In February 2012, Canada Post used the backdrop of New Glasgow to unveil a postage stamp featuring Desmond. The stamp features the Roseland Theatre—including the marquee.
The provincial government declared the first Nova Scotia Heritage Day in her honour in February 2015. Desmond's portrait also hangs in Government House in Halifax, Nova Scotia.
In March 2018, the federal government unveiled the vertical banknote design featuring Desmond's portrait and a map of her north-end Halifax neighbourhood. The bill went into circulation in November 2018. The Canadian $10 bill was named the best in the world by The International Bank Note Society winning the coveted Bank Note of the Year Award for 2018.
In 2021, prompted by a request from Ontario high school student Varishini Deochand, the Government of Nova Scotia offered a symbolic repayment of Desmond's original court fees to her only surviving family member, Robson.

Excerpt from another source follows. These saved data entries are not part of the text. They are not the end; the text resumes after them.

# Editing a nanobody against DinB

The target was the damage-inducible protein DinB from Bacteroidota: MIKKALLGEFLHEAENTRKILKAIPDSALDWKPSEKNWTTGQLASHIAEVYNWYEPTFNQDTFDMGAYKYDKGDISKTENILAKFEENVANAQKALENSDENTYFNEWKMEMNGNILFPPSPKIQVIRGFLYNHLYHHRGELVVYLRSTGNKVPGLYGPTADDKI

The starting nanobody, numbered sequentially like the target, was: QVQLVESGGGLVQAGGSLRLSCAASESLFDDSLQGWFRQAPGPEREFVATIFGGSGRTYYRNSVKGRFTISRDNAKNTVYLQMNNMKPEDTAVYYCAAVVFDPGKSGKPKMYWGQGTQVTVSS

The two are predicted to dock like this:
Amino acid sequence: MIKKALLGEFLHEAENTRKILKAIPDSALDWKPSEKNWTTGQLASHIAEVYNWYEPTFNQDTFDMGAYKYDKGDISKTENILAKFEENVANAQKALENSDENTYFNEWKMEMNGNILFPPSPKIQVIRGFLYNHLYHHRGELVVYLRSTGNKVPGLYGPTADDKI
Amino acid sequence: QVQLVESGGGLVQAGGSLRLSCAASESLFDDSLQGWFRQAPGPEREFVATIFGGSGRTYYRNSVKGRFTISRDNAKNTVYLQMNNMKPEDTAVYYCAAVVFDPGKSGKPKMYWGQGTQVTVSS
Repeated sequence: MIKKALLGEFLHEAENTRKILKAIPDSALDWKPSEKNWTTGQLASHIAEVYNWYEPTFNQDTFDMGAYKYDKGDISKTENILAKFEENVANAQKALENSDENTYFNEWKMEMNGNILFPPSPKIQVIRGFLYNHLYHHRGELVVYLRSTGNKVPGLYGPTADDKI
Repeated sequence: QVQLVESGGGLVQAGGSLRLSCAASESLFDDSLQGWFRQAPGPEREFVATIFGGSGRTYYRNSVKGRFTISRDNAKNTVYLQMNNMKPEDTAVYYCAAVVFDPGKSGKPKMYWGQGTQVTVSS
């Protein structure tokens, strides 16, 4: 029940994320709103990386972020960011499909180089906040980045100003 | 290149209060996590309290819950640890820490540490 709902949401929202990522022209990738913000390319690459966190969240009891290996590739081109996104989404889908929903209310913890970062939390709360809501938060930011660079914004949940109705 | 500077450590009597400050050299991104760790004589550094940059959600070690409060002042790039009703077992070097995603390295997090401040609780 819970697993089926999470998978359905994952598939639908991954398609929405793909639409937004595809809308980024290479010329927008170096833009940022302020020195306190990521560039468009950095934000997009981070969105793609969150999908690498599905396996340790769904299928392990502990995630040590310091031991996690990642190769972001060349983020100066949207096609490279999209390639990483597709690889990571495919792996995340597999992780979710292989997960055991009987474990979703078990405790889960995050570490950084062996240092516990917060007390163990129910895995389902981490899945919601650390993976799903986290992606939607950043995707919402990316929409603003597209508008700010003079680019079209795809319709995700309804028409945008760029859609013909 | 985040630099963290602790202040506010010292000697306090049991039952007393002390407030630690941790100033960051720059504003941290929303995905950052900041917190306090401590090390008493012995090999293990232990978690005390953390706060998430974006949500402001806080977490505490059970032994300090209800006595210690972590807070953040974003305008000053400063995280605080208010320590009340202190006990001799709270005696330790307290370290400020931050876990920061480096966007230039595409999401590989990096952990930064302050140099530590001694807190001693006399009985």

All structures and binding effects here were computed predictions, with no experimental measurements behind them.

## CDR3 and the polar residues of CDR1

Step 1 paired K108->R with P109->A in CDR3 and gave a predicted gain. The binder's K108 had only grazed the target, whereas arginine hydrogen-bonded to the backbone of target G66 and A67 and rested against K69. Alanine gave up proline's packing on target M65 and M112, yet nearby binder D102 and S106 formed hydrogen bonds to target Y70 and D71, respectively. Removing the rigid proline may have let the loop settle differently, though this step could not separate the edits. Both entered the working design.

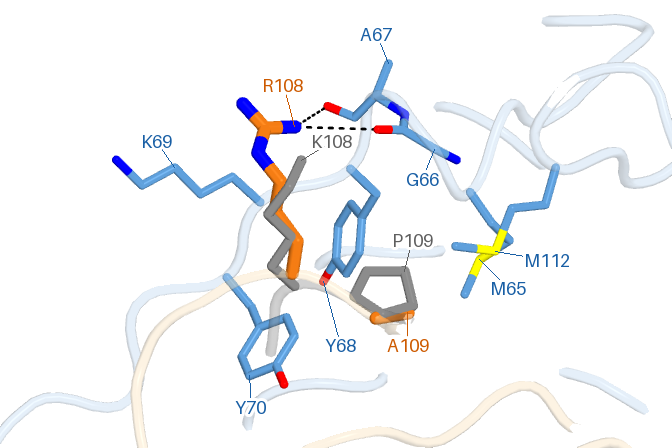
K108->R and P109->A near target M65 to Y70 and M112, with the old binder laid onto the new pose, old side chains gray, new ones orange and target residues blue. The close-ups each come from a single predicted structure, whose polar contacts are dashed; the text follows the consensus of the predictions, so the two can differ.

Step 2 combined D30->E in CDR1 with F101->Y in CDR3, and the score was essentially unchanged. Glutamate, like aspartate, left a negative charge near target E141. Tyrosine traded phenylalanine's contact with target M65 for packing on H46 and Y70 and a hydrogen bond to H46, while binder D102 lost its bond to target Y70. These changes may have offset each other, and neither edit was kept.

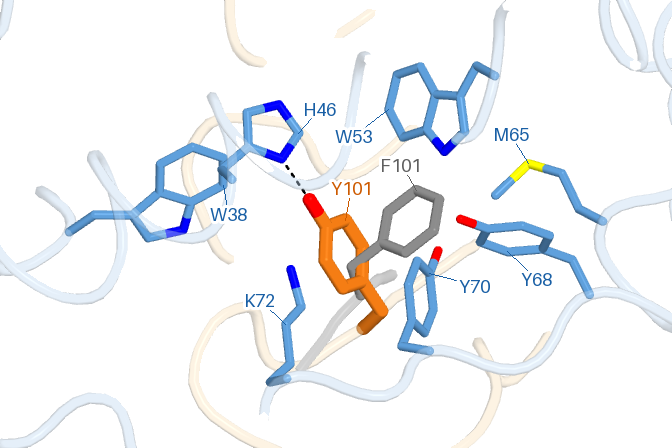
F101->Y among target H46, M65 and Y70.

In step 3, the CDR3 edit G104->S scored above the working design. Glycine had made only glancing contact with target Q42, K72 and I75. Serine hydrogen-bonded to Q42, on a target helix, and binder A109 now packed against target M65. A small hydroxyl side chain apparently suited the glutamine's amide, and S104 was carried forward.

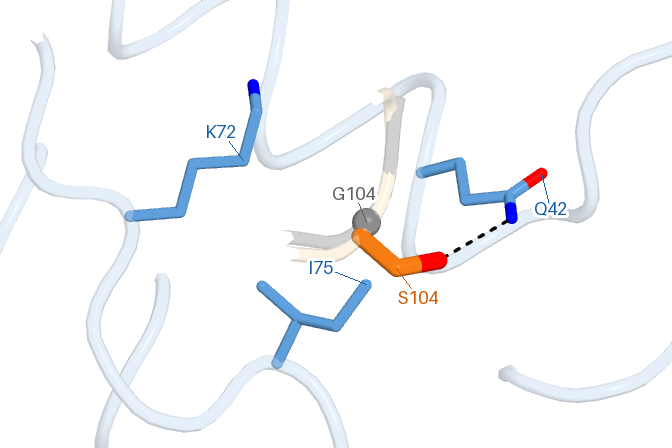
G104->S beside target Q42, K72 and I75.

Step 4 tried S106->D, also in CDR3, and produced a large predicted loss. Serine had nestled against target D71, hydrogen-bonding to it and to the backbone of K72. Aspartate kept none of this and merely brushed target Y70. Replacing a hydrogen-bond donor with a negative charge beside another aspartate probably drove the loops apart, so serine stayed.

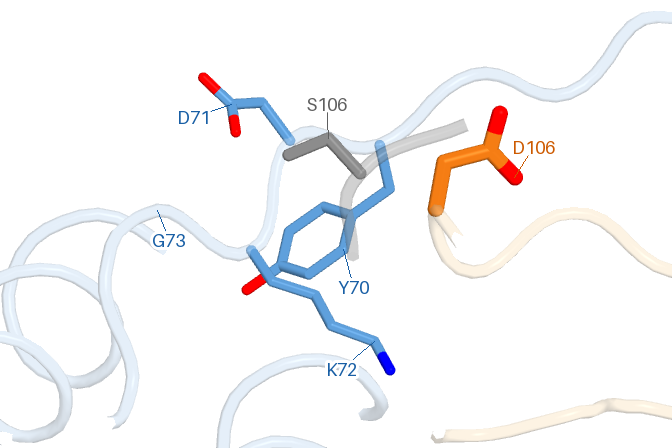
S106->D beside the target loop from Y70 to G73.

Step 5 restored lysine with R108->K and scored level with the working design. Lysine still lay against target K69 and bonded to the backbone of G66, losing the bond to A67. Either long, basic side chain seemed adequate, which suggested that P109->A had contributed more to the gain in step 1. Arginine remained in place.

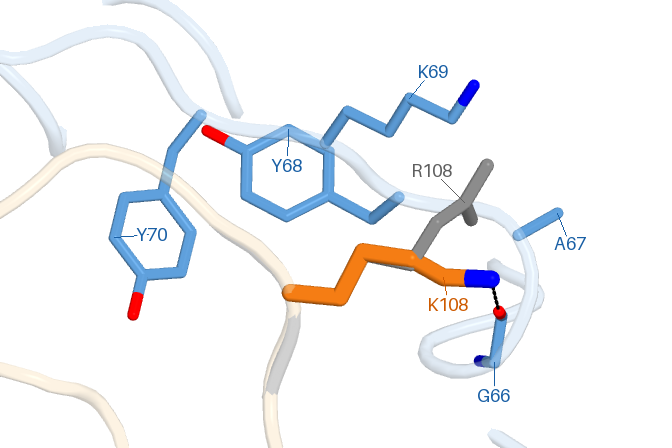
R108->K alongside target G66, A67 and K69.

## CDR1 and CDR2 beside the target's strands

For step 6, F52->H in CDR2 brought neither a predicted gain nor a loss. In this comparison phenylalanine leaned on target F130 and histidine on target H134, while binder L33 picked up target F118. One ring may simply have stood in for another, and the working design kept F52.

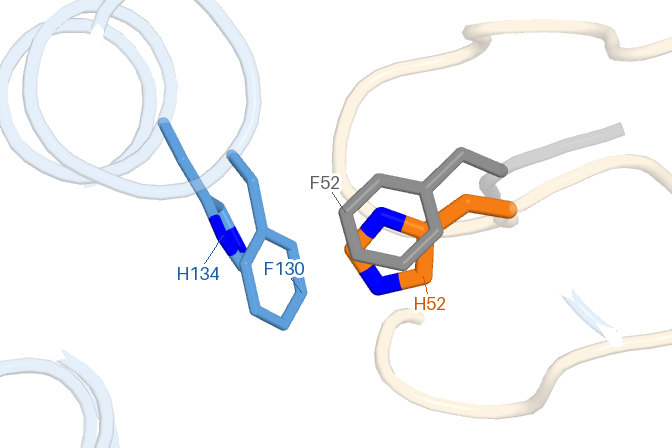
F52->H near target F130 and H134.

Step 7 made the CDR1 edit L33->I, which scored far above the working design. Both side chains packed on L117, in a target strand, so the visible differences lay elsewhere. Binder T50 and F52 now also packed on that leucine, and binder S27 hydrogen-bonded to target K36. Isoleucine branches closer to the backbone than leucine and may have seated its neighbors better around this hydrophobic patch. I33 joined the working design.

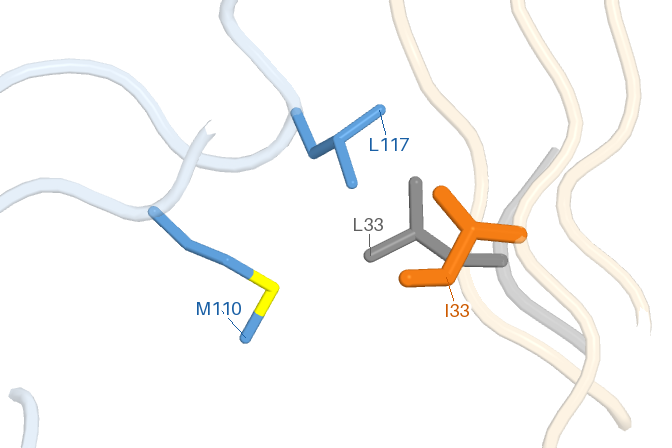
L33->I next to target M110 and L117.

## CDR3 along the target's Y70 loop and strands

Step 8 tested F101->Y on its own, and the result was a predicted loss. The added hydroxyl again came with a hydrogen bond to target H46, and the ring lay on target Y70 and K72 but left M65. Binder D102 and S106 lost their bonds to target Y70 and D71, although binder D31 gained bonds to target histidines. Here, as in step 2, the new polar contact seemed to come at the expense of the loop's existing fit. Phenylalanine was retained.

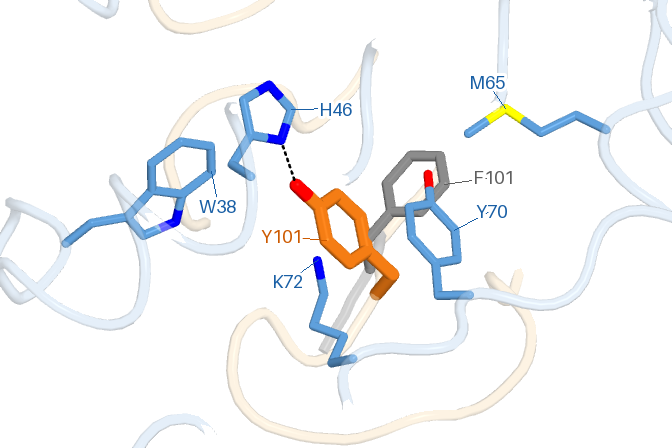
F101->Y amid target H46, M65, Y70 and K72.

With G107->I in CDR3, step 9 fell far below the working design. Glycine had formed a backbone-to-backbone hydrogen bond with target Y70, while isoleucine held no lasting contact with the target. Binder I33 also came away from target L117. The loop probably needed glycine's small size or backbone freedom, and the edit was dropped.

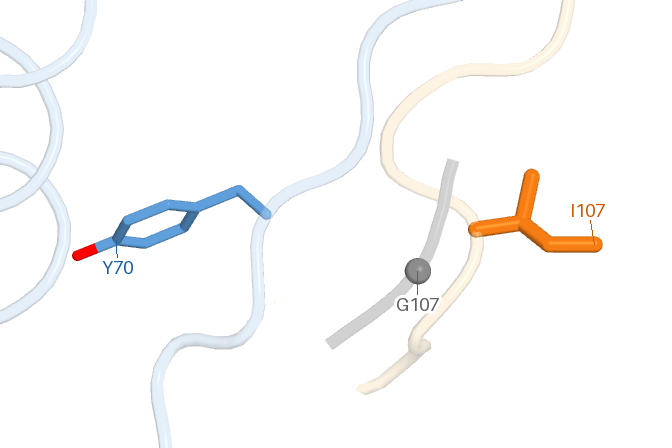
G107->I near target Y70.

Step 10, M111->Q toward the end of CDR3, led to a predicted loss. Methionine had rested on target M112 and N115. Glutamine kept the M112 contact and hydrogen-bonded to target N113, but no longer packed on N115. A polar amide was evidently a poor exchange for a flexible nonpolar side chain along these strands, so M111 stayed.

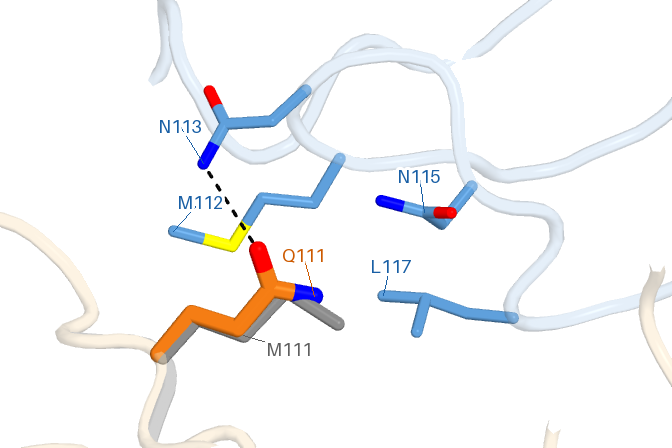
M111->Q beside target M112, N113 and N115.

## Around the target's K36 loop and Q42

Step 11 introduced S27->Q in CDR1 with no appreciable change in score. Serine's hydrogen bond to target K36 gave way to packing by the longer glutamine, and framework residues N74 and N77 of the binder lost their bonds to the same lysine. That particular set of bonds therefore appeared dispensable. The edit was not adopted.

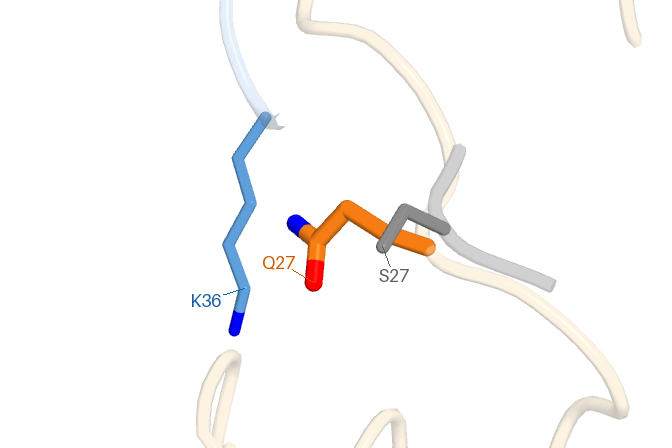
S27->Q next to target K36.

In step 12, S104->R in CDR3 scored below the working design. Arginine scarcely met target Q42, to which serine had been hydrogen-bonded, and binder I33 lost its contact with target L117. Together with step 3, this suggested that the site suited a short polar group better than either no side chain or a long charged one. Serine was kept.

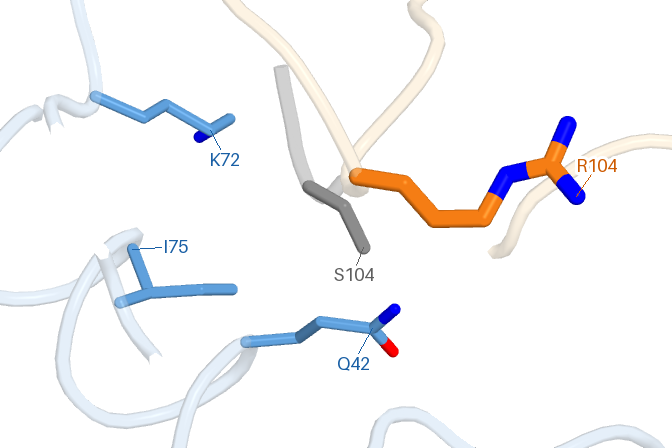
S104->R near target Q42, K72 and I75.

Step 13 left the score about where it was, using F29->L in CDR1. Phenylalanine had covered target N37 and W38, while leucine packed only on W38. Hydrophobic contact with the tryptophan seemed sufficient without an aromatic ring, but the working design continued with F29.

When Robson said she would use the money to make a one-time donation for a scholarship at Cape Breton University, the Province increased the repayment from the current valuation of $368.29 to $1,000. The province also issued a commemorative cheque to display in its legislature. Original court costs were $26.
Desmond’s sister Wanda Robson still lives in Nova Scotia. Like many Canadians, she has been inspired by her sister’s story. At 73, she went back to school, finished her Bachelor of Arts degree, and now speaks to youth about her sister’s story and combating racism. Robson knows if we are to end racism and discrimination, we all need to take a stand, just as Viola Desmond did.